▶
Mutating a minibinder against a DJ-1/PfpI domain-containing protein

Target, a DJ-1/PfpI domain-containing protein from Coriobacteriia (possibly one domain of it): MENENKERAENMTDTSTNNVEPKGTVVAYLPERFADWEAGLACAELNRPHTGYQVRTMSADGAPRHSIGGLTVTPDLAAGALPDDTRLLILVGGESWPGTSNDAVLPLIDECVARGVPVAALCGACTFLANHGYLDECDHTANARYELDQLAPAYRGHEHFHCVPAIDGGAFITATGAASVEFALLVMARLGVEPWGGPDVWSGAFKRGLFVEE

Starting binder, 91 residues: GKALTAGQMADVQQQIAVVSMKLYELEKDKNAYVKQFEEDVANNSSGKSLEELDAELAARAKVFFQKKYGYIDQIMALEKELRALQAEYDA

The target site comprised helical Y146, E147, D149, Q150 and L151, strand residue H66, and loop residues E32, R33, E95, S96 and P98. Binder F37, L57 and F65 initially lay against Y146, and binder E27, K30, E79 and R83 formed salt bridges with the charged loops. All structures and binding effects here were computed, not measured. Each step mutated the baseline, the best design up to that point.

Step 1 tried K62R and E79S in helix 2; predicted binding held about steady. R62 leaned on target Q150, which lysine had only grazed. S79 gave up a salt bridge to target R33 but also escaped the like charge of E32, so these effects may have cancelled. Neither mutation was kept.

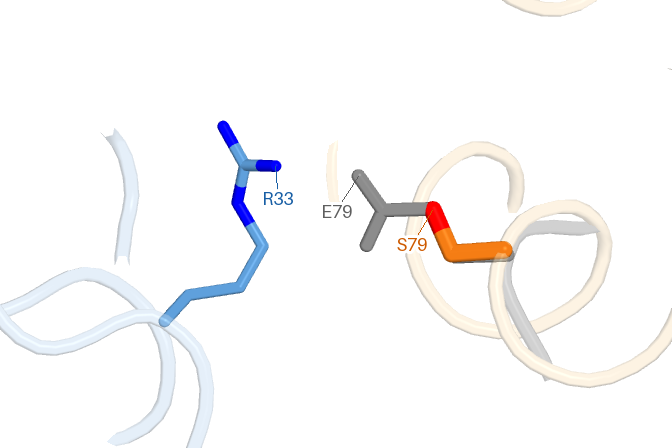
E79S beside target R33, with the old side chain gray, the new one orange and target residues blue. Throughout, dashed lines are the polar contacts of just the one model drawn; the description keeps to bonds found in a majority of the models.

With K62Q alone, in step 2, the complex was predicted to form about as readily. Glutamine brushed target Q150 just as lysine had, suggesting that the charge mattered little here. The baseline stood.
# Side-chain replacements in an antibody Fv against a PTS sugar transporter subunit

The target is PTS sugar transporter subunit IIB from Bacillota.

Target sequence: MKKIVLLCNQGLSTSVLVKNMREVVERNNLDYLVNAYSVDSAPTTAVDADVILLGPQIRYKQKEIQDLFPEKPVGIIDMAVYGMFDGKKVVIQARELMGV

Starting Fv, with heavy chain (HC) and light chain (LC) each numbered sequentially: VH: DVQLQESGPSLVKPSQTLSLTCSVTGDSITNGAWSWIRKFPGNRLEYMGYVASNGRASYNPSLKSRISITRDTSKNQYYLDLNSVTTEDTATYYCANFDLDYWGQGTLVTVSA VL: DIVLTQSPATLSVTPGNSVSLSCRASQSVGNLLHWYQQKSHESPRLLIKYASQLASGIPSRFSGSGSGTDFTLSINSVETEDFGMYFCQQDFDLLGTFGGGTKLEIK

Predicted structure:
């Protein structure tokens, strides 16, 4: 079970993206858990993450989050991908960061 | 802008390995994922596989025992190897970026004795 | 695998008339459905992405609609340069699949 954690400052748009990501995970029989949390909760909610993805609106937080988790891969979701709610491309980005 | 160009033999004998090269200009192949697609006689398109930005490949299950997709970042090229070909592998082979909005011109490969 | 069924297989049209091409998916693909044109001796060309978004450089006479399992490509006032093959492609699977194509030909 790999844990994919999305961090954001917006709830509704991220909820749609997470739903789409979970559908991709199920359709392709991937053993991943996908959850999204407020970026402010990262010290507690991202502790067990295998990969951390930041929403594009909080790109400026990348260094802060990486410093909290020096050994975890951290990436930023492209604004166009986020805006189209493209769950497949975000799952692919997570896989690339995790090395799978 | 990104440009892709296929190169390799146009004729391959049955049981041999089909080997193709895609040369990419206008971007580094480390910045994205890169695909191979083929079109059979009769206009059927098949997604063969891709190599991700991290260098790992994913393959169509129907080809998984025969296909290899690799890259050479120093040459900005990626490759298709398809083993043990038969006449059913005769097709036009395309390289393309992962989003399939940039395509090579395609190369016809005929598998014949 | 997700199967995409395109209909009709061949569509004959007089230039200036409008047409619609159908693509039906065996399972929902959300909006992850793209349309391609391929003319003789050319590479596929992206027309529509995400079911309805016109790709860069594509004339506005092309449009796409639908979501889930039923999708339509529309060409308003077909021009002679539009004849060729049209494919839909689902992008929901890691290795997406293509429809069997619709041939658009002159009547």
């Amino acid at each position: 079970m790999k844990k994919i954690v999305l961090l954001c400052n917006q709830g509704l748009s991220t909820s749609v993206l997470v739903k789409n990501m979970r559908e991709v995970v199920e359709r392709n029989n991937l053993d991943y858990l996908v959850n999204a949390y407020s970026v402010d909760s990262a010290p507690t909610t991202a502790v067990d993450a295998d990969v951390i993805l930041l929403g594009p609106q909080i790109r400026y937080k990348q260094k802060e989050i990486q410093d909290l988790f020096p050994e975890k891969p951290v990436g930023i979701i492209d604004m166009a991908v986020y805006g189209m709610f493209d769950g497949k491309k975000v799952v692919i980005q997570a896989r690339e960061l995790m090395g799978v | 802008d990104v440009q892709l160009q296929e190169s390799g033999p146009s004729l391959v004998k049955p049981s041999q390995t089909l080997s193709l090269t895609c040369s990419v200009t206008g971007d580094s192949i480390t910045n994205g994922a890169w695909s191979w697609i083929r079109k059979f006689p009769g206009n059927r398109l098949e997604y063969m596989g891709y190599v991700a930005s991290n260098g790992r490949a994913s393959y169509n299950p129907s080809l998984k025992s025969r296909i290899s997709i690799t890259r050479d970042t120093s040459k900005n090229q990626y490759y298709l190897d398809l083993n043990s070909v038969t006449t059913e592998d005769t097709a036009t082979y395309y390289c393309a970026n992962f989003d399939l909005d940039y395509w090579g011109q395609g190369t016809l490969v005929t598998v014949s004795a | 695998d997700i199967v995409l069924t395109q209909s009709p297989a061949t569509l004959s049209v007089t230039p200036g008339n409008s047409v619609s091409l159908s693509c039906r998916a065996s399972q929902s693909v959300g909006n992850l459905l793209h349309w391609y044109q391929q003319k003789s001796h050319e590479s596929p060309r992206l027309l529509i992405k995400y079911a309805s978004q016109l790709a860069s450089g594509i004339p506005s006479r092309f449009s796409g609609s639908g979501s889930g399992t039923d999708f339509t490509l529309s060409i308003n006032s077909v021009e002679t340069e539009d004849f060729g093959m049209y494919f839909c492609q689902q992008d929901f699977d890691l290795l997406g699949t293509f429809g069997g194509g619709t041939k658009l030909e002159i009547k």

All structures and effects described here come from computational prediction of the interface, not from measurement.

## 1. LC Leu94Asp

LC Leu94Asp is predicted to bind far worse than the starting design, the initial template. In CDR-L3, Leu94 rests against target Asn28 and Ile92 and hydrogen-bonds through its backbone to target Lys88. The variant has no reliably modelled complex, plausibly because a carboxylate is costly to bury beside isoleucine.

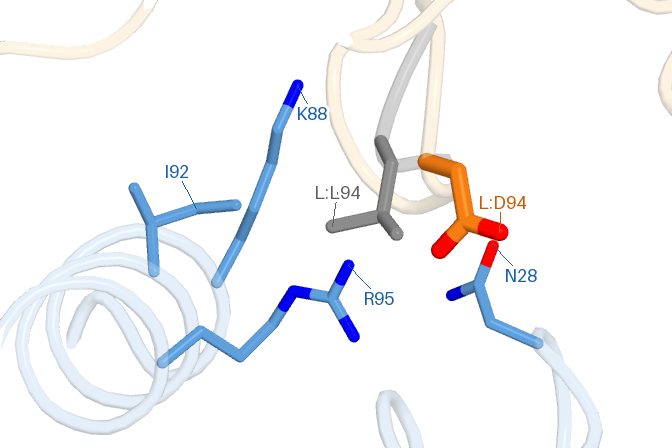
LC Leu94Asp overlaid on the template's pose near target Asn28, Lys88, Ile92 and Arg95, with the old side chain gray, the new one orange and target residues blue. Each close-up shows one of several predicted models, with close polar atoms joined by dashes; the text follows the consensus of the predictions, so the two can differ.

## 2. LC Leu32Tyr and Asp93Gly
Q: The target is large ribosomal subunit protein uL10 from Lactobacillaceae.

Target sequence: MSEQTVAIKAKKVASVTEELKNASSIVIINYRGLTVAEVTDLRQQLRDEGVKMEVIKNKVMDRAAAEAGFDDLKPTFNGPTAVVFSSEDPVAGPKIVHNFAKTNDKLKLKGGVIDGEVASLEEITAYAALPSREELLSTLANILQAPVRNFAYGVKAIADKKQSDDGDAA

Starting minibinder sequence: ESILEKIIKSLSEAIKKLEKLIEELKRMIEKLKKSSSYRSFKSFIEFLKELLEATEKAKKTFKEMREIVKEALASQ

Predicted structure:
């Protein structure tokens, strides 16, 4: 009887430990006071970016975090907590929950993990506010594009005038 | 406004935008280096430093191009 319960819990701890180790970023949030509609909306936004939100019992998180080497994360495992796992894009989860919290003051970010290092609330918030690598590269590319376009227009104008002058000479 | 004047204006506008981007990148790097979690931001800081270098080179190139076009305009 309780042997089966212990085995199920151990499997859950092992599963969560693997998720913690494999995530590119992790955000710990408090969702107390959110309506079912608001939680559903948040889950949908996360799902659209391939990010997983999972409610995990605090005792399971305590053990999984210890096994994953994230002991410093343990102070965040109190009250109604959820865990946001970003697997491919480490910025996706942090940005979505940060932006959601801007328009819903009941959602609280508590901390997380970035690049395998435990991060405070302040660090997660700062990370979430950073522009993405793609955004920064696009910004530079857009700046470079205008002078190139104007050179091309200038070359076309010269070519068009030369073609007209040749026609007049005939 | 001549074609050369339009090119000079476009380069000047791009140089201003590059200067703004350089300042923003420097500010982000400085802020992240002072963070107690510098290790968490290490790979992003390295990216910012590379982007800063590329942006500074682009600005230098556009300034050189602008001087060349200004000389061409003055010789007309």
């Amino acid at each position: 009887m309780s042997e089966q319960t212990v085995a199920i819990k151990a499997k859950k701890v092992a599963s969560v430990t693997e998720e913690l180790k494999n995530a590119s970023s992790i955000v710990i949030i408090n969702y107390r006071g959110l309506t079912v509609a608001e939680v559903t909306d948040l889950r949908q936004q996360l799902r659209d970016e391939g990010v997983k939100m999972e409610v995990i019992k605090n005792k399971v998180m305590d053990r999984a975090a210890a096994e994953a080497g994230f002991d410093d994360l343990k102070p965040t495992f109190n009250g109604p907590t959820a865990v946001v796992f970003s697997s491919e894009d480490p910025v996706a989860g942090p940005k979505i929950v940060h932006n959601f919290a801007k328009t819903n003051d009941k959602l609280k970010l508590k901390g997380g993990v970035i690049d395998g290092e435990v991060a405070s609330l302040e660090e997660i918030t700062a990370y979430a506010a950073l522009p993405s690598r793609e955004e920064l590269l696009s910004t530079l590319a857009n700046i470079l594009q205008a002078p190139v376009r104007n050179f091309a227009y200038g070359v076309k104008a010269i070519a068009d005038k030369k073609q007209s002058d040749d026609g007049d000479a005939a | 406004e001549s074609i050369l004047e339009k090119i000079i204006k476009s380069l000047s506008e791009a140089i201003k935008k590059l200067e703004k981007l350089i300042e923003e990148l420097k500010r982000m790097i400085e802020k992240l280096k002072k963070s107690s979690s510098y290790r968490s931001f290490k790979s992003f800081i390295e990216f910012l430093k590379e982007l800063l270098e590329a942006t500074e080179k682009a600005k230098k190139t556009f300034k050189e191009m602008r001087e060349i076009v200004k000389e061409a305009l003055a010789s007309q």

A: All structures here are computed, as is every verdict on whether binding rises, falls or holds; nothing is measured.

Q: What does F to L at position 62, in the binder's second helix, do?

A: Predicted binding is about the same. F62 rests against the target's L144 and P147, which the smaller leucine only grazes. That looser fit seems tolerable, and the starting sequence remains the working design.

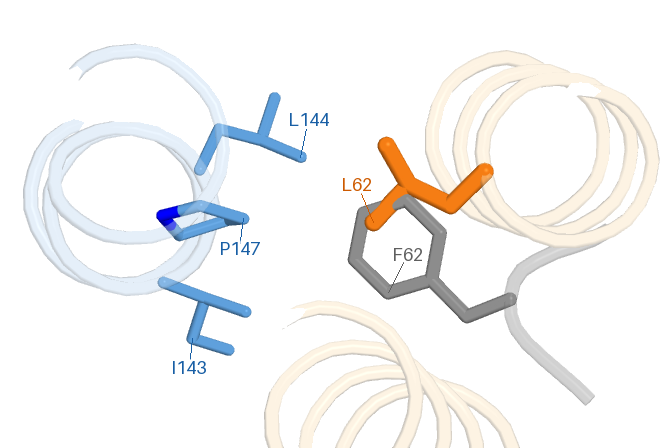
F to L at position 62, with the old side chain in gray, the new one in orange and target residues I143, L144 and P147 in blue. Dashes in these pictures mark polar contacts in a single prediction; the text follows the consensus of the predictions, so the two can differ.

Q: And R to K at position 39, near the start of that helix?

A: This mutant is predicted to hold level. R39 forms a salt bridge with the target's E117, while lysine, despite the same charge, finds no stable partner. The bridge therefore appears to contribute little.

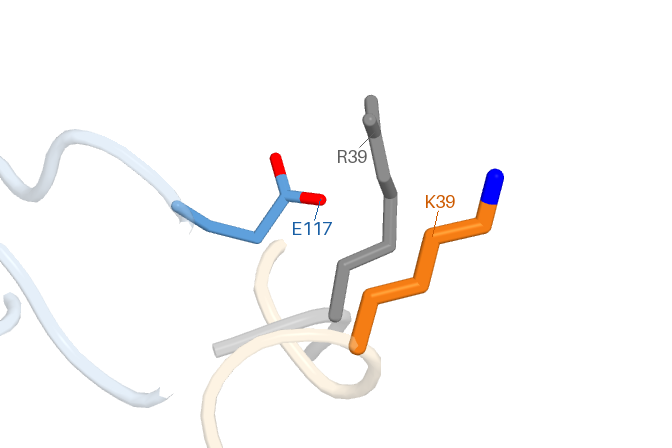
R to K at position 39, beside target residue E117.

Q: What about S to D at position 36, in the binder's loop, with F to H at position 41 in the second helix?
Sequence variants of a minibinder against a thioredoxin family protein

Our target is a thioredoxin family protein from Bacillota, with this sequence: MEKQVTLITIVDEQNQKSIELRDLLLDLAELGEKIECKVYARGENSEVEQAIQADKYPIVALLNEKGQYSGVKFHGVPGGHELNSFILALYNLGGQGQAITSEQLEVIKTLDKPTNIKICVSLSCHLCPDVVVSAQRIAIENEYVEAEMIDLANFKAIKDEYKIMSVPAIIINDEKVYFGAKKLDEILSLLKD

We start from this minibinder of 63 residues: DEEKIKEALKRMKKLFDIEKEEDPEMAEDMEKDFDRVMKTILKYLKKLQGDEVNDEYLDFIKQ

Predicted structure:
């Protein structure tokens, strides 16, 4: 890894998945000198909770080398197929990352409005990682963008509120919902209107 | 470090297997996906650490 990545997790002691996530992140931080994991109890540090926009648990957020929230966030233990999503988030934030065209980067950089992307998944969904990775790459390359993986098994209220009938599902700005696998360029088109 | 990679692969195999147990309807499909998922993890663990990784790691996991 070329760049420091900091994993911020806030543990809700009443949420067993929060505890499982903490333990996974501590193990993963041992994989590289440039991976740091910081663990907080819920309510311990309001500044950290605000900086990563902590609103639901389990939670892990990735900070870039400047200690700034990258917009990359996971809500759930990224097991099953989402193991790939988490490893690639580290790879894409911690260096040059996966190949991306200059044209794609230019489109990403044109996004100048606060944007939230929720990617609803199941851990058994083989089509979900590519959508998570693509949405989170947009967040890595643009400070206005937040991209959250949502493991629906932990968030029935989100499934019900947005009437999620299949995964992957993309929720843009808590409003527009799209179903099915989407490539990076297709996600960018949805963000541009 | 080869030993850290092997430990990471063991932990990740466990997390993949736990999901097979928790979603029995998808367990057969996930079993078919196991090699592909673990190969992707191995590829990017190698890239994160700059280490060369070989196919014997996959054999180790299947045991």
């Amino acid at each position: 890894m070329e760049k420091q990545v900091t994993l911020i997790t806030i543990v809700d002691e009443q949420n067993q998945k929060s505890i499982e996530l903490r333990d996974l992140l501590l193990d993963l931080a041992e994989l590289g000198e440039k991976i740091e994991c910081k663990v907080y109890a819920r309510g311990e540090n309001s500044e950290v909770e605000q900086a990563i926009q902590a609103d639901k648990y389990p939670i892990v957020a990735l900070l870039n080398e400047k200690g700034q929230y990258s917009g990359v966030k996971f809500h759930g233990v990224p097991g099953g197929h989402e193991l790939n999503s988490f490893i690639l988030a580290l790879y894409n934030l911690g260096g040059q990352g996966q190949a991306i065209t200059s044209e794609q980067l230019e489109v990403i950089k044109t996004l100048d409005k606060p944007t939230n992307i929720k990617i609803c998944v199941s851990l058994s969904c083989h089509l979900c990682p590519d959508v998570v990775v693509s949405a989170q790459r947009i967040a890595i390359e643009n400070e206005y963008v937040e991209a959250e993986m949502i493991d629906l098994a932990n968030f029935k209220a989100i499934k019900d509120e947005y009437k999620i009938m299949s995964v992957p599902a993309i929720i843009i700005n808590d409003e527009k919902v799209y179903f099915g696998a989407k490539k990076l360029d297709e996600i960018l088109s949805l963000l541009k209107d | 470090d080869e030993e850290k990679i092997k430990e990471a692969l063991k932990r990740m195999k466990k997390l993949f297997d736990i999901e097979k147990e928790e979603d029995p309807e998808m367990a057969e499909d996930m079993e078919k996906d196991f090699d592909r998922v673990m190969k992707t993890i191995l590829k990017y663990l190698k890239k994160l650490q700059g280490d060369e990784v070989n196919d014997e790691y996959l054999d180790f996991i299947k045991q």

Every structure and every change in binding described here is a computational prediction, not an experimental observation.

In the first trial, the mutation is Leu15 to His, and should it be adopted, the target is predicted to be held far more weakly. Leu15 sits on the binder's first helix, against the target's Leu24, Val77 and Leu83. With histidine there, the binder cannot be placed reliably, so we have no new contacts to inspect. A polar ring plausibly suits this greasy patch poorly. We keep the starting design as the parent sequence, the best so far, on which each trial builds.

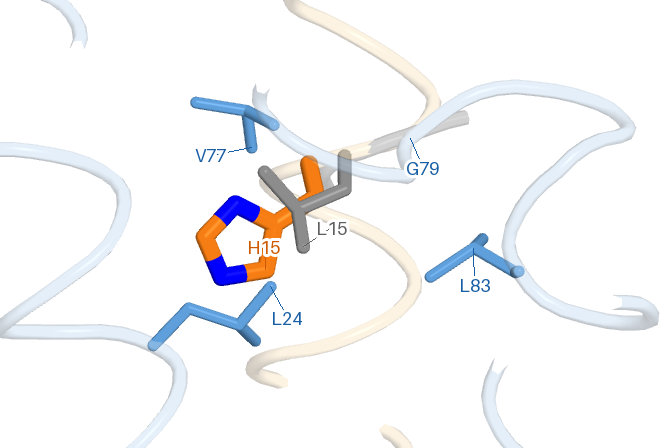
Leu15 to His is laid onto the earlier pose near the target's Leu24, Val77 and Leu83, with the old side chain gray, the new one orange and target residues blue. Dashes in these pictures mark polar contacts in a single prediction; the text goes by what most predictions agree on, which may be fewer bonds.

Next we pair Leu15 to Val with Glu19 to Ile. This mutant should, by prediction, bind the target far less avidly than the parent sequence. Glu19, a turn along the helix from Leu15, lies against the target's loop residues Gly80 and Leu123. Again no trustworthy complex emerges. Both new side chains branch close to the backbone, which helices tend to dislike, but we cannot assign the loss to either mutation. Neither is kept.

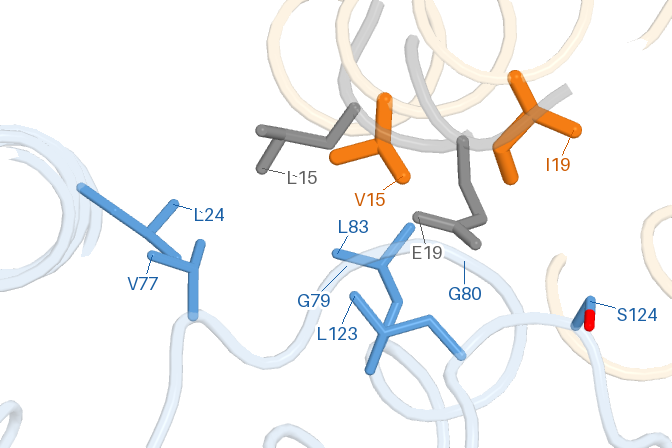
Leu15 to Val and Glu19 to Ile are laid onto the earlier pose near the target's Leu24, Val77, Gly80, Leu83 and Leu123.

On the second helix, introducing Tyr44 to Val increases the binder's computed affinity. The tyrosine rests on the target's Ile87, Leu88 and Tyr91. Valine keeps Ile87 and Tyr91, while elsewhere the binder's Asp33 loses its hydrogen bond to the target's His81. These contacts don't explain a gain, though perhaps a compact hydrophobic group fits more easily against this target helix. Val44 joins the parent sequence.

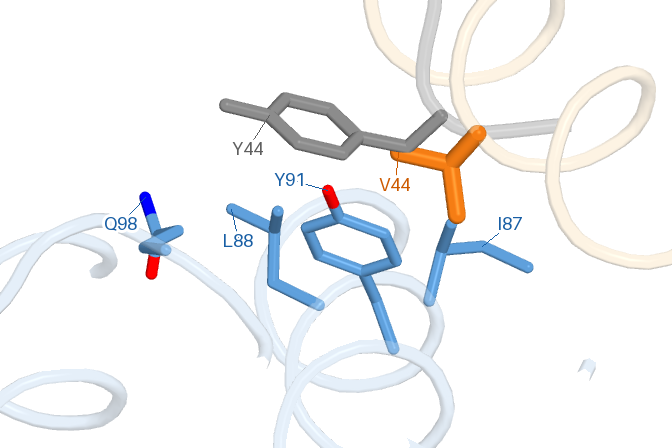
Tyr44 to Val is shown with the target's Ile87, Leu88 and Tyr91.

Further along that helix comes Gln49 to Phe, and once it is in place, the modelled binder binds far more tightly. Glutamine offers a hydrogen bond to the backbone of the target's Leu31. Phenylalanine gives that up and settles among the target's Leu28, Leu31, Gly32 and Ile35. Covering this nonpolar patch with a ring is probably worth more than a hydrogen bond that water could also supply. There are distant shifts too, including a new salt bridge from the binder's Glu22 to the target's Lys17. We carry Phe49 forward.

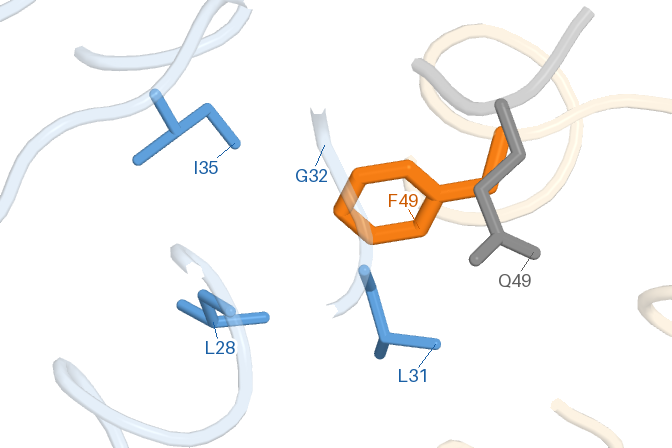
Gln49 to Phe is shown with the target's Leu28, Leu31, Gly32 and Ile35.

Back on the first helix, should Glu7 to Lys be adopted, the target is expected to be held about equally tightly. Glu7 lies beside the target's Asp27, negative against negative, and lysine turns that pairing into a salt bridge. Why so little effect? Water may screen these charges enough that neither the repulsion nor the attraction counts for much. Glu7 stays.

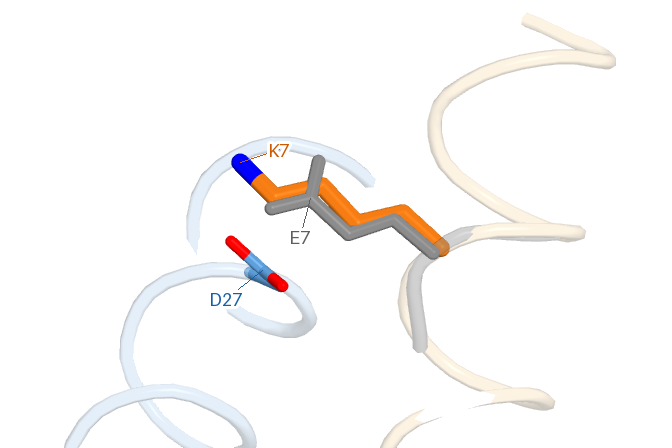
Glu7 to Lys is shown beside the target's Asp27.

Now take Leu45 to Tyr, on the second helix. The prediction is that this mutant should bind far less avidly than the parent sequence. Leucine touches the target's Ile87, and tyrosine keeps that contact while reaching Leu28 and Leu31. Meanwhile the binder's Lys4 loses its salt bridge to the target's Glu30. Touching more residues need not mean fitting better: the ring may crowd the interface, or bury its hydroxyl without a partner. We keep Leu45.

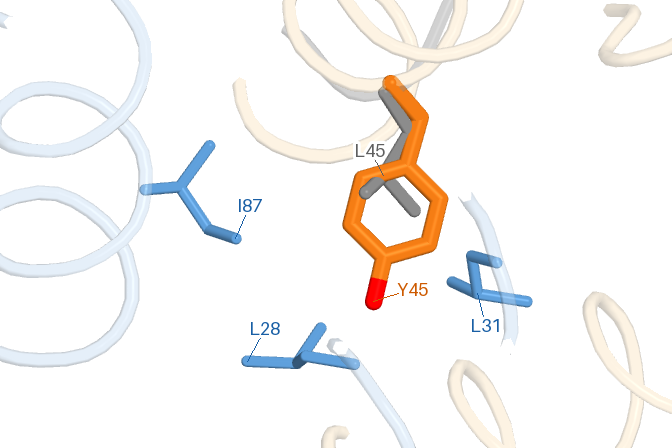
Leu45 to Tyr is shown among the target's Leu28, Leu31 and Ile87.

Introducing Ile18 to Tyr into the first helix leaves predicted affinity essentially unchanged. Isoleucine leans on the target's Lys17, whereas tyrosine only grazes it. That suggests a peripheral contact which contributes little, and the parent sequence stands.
◀
__Goal of the exercise__:
All lines from the top of the data through the line containing "The target site" need to be retyped exactly, and nothing more.

__Response area__:
Mutating a minibinder against a DJ-1/PfpI domain-containing protein

Target, a DJ-1/PfpI domain-containing protein from Coriobacteriia (possibly one domain of it): MENENKERAENMTDTSTNNVEPKGTVVAYLPERFADWEAGLACAELNRPHTGYQVRTMSADGAPRHSIGGLTVTPDLAAGALPDDTRLLILVGGESWPGTSNDAVLPLIDECVARGVPVAALCGACTFLANHGYLDECDHTANARYELDQLAPAYRGHEHFHCVPAIDGGAFITATGAASVEFALLVMARLGVEPWGGPDVWSGAFKRGLFVEE

Starting binder, 91 residues: GKALTAGQMADVQQQIAVVSMKLYELEKDKNAYVKQFEEDVANNSSGKSLEELDAELAARAKVFFQKKYGYIDQIMALEKELRALQAEYDA

The target site comprised helical Y146, E147, D149, Q150 and L151, strand residue H66, and loop residues E32, R33, E95, S96 and P98. Binder F37, L57 and F65 initially lay against Y146, and binder E27, K30, E79 and R83 formed salt bridges with the charged loops. All structures and binding effects here were computed, not measured. Each step mutated the baseline, the best design up to that point.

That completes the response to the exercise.